Мы по очереди смотрели на великолепную черную лошадь в изолированной, похожей на тюрьму, комнате. Правда, лошадь выглядела вполне нормальной, за исключением того, что время от времени она вздыхала, словно испытывала затруднения с дыханием.
Золлнер объяснил:
– Все животные здесь борются с каким-нибудь вирусом или бактерией.
– Борются? – переспросил я. – Означает ли это, что они инфицированы?
– Да, но мы говорим "борются".
– Что же происходит? Им становится хуже, затем не хватает воздуха?
– Совершенно верно. Они заболевают и умирают. Иногда мы все же жертвуем ими. Это означает, что мы убиваем их прежде, чем болезнь пройдет все стадии. Пожалуй, все работающие здесь любят животных, именно поэтому они и занимаются подобной работой. Никто не желает, чтобы эти создания страдали, но если вы когда-нибудь видели бы миллионы голов скота, зараженных ящуром, то поняли бы, почему необходимо принести в жертву несколько десятков животных.
Мы шли от загона к загону, где многие животные находились на различных стадиях умирания. Теперь, пожалуй, мы боролись умственно и физически, если воспользоваться выражением Золлнера. Другими словами, наше восприятие притупилось, и мы еле перебирали ногами. Что еще хуже, настроение окончательно испортилось, и, если бы у меня была душа, она бы испытала смятение.
Наконец Золлнер прекратил все это:
– Не знаю, как вы, но с меня довольно.
Все поддержали его.
Однако мне в голову пришла последняя глупая мысль:
– Можно посмотреть на то, чем занимались Гордоны? Я имею в виду обезьянью эболу.
Он покачал головой:
– Это в пятой зоне. Но я могу вам показать свинью, зараженную африканской свиной лихорадкой, которая, подобно эболе, приводит к лихорадке с кровотечением. Они очень похожи.
Золлнер повел нас по другому коридору к двери номер тысяча сто тридцать. Изучив карту на стене, он сказал:
– Животное находится на последней стадии ... стадии кровотечения... оно угаснет к утру... если умрет раньше, его положат в холодильник, утром анатомируют, потом сожгут. Это ужасная болезнь, истребившая почти все поголовье свиней в некоторых районах Африки. Пока от этой болезни нет ни вакцины, ни лечения. Как я говорил, она сродни эболе ... – Он посмотрел на меня и жестом пригласил к смотровому окошку. – Взгляните.

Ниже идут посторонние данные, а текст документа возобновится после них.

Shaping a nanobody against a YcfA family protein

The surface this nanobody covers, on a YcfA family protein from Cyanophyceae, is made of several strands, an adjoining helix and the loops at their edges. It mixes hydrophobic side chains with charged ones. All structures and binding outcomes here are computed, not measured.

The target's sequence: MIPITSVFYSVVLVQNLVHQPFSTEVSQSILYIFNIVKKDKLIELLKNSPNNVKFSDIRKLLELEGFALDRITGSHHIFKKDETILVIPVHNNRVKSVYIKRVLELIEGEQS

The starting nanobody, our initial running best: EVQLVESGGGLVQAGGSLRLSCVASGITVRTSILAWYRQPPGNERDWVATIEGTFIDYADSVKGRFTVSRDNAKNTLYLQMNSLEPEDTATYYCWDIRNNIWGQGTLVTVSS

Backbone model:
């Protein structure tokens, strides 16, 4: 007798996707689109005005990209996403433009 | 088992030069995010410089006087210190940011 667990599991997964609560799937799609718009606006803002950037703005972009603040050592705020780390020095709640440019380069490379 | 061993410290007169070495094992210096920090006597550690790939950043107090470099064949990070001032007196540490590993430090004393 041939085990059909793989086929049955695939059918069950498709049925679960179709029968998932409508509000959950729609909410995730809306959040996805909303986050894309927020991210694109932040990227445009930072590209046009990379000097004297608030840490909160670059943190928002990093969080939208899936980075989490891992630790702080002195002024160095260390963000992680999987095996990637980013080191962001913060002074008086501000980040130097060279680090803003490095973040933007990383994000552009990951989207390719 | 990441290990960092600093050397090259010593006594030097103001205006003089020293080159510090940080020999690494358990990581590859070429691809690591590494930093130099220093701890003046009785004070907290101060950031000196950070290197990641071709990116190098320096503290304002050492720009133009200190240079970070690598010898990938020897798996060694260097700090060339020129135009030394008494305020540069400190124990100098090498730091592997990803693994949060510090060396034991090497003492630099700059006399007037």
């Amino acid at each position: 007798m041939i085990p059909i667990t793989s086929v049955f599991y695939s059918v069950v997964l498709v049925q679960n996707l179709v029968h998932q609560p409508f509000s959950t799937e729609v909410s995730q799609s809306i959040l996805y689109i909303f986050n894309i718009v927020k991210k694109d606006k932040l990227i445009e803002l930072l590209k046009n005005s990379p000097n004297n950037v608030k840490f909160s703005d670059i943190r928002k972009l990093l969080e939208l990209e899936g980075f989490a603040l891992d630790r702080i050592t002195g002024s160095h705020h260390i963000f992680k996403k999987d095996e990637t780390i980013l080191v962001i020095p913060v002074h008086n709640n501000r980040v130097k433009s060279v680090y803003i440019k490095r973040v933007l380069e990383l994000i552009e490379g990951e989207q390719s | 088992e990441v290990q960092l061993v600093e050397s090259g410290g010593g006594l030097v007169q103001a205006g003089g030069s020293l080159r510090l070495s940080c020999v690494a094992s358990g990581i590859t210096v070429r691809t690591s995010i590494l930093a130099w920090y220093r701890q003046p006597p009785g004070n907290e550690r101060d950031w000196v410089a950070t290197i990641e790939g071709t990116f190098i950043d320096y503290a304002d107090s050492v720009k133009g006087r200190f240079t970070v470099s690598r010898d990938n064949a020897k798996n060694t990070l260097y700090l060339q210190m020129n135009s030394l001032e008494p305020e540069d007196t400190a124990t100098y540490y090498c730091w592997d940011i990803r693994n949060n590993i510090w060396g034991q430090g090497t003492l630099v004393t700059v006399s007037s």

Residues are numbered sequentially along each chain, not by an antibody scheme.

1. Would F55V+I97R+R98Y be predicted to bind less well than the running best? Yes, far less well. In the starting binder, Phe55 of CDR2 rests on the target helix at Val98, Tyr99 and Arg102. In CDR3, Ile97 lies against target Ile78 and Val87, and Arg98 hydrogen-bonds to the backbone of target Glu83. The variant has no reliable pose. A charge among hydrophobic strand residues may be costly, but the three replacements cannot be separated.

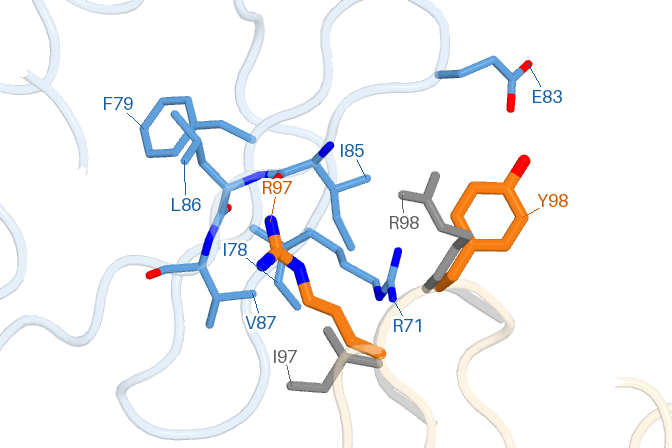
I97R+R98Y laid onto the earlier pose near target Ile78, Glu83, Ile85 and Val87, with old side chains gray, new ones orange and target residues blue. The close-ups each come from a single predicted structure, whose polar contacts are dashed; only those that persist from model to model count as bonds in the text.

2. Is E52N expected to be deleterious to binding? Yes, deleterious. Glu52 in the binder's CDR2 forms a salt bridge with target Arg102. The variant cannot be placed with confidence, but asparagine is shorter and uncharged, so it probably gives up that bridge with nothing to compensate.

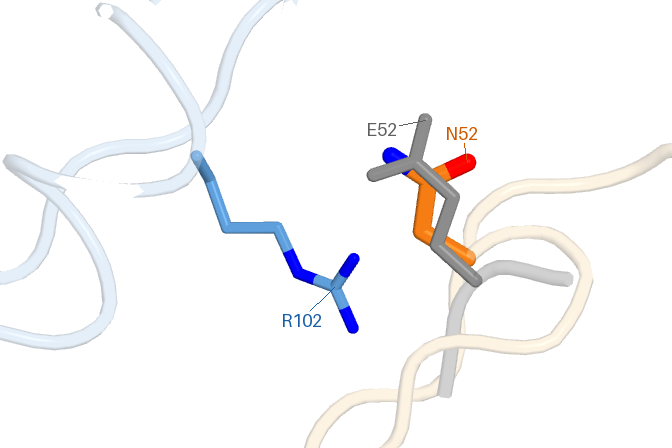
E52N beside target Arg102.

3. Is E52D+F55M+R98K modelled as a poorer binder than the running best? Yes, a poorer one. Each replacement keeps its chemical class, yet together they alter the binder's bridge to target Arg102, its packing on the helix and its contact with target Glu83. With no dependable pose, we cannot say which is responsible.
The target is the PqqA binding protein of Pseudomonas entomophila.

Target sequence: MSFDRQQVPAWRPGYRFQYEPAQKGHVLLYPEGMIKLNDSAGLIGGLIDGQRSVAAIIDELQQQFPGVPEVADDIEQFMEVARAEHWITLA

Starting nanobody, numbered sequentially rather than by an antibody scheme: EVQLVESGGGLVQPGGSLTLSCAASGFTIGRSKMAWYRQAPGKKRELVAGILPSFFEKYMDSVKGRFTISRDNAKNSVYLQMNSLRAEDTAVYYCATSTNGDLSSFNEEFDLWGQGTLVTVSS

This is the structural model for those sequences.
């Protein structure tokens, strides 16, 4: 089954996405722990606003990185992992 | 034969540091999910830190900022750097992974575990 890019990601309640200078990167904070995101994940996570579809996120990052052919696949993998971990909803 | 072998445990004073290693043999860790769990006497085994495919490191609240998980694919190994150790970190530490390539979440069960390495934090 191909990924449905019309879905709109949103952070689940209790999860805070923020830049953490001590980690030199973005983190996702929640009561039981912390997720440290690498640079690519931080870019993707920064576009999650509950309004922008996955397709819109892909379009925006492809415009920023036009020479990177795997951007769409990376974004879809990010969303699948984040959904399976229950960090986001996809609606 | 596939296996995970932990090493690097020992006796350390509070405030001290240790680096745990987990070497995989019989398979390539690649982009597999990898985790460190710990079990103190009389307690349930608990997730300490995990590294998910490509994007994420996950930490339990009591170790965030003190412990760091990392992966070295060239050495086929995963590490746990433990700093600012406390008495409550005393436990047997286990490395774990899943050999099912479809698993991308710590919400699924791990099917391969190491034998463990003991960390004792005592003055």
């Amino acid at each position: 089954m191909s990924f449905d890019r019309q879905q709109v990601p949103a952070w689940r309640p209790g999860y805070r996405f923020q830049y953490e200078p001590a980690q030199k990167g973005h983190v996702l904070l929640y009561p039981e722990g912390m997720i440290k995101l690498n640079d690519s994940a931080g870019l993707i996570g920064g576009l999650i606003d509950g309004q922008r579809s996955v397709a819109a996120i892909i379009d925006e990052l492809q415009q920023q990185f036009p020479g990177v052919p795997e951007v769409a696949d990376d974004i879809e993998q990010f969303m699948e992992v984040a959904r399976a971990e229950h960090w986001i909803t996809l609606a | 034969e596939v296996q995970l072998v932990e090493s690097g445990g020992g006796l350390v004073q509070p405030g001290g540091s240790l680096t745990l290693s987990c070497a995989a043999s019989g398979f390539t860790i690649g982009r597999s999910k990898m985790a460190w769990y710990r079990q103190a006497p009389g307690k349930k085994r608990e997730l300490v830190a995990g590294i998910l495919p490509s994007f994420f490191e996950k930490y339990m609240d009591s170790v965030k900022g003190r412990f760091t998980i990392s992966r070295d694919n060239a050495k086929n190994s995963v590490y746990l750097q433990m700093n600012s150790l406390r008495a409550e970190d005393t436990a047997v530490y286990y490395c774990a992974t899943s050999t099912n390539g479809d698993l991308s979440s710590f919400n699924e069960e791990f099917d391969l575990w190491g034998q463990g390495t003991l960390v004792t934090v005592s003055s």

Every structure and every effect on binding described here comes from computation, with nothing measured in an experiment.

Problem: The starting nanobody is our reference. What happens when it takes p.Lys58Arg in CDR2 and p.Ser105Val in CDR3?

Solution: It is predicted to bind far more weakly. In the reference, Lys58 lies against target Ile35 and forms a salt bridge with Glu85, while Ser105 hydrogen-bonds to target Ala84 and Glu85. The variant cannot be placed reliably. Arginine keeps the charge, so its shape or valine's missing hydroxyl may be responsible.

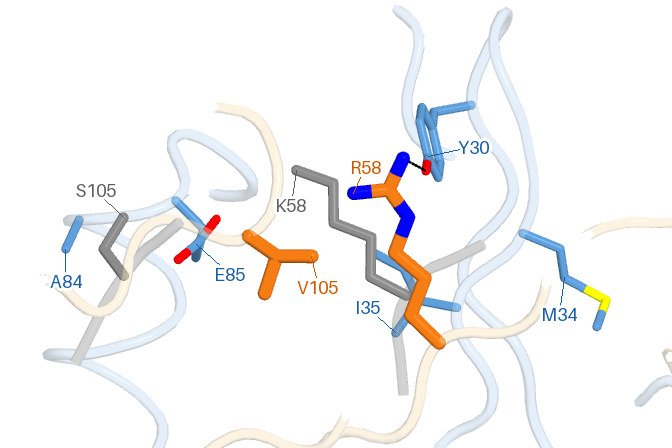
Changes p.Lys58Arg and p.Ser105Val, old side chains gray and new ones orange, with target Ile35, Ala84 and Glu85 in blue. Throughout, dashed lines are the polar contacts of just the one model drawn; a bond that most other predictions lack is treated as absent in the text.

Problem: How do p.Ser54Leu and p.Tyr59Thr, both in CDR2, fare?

Я подошел и заглянул внутрь. Пол в помещении был красного цвета, что сначала удивило меня, однако потом я понял все. В середине на полу почти неподвижно лежала огромная свинья, кровь шла у нее изо рта, ноздрей и даже из ушей. Я заметил также блестящую красную лужу у ее задней части.
Золлнер, стоявший позади меня, сказал:
– Видите, как она истекает кровью? Кровоточащая лихорадка страшна. Внутренние органы превращаются в кашу ... Теперь-то вы понимаете, почему эбола вызывает такой страх.
Я заметил большую металлическую трубу посреди пола, кровь стекала в нее, и мои мысли невольно вернулись к сточной канаве Западной сто второй улицы. Моя жизнь вытекала в канализационную трубу, я видел это и понимал, что чувствует большая свинья, наблюдая, как из нее течет кровь, слыша отрывистый звук в ушах и биение в груди, давление крови падало, и сердце пыталось это компенсировать, все учащая и учащая свое биение, до тех пор, пока не остановится совсем.
Словно издалека я услышал голос Золлнера:
– Мистер Кори? Мистер Кори? Мистер Кори? Уже можно отойти от окошка. Пусть другие тоже посмотрят. Мистер Кори?
Мы последовали за Золлнером в душевую – я, Макс, Нэш и Фостер – и встали под душ, мыли волосы специальным шампунем, терли ногти щеткой и дезинфицирующим средством. Полоскали горло каким-то ужасным зубным эликсиром и выплевывали его. Я продолжал мылиться и полоскаться, пока Золлнеру наконец это не надоело:
– Достаточно. А то схватите воспаление легких и умрете. – Он рассмеялся.